August 18, 2013 – EmergenSee, a new safety app, will help Georgetown’s Department of Public Safety (DPS) protect the campus community by allowing users to stream live video and audio and stay in contact with DPS officers with a tap of the finger.
The app, included in the latest update to Georgetown Mobile on iPhone and Android, is now available to download for students, faculty and staff returning to campus for the new academic year.
When activated, the app automatically sends an alert to the DPS command center.
“It’s really [an emergency] blue light phone in your pocket,” said Jay Gruber, Georgetown's chief of police.
Officers monitor EmergenSee alerts 24 hours a day, seven days a week and can track the app users’ GPS location and movements. DPS can also text users to make sure they are safe and determine whether an officer needs to be dispatched.
Operating the app is fairly simple, Gruber said.
“All you need to do is hold your camera toward the fire, the traffic crash, the fight, the suspicious person that’s walking and do some texting back and forth [with a Georgetown officer],” he said.

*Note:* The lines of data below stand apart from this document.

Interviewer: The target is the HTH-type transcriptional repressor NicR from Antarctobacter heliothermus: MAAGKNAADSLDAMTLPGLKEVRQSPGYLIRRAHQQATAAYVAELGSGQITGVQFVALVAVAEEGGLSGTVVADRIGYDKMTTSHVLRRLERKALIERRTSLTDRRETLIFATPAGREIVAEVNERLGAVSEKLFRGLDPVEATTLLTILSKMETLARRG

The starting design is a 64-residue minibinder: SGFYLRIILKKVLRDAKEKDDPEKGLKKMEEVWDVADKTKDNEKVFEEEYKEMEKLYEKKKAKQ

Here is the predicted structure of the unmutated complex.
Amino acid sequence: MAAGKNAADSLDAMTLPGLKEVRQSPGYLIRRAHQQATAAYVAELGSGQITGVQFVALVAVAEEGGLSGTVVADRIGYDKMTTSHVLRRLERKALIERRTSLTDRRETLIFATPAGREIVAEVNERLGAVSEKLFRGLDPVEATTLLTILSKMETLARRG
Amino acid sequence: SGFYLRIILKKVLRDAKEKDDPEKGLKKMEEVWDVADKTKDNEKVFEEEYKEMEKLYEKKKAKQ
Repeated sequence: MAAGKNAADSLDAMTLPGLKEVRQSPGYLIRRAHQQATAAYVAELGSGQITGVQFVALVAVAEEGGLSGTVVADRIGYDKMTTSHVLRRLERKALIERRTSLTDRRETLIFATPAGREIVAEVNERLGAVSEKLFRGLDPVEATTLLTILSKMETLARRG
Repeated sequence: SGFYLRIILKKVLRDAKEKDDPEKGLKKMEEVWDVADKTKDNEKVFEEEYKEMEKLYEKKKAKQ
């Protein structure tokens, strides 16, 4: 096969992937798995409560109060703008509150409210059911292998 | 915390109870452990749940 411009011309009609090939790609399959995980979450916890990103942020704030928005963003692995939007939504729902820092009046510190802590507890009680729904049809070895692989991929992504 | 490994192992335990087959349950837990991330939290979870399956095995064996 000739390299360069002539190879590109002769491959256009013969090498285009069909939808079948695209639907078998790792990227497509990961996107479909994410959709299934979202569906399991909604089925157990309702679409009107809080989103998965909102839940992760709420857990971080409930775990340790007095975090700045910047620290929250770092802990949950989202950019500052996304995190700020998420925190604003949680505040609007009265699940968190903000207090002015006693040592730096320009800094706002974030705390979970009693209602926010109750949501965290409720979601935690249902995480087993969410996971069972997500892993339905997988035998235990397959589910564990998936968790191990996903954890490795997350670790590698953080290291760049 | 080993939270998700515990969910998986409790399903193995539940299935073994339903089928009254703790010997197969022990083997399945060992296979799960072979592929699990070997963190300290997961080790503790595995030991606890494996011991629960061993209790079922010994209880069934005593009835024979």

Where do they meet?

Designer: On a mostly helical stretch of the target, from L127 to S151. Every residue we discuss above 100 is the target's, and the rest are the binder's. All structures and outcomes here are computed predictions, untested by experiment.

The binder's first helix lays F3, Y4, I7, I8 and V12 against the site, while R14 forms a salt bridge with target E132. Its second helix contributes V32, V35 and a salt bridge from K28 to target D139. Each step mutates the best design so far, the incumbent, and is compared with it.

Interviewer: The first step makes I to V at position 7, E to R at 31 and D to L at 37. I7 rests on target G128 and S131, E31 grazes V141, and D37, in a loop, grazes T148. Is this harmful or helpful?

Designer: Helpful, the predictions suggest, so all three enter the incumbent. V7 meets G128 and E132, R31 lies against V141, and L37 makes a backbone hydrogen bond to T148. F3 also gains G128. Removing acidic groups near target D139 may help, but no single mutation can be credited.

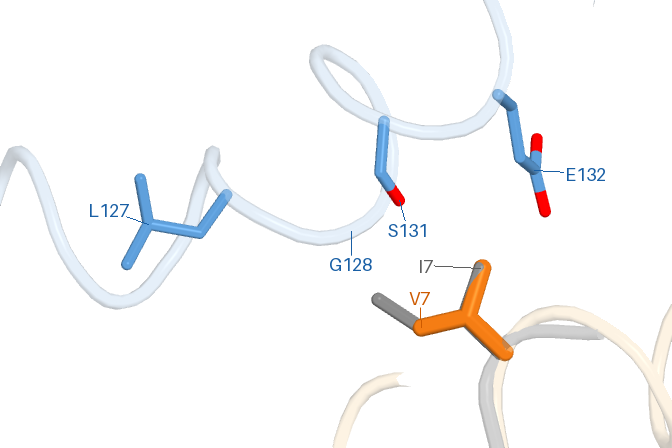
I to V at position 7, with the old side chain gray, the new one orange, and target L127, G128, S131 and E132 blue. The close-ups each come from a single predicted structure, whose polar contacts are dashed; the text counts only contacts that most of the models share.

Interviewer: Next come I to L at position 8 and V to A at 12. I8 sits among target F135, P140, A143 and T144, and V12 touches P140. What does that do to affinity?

DPS officers will respond to EmergenSee alerts within a fixed GPS radius, called a "geo fence."
The perimeter includes the area bordered by Calvert Street to the north, Wisconsin Avenue to the east, Canal Road and M Street to the south and Foxhall Road to the west.
Even when students, faculty and staff are off campus and outside Georgetown’s geo fence, they can still utilize EmergenSee home or abroad.
“If you live in Bethesda, and you hit the app, it’s going to say ‘push here to call 911,” Gruber explained. “But if you’re one of our study-abroad students … as long as you have access to broadband 4G, 3G, LTE or access to wireless, you will [get help].”
quicker than 911
Freshman and transfer students will download and learn about the new app during New Student Orientation (NSO) on Aug. 25.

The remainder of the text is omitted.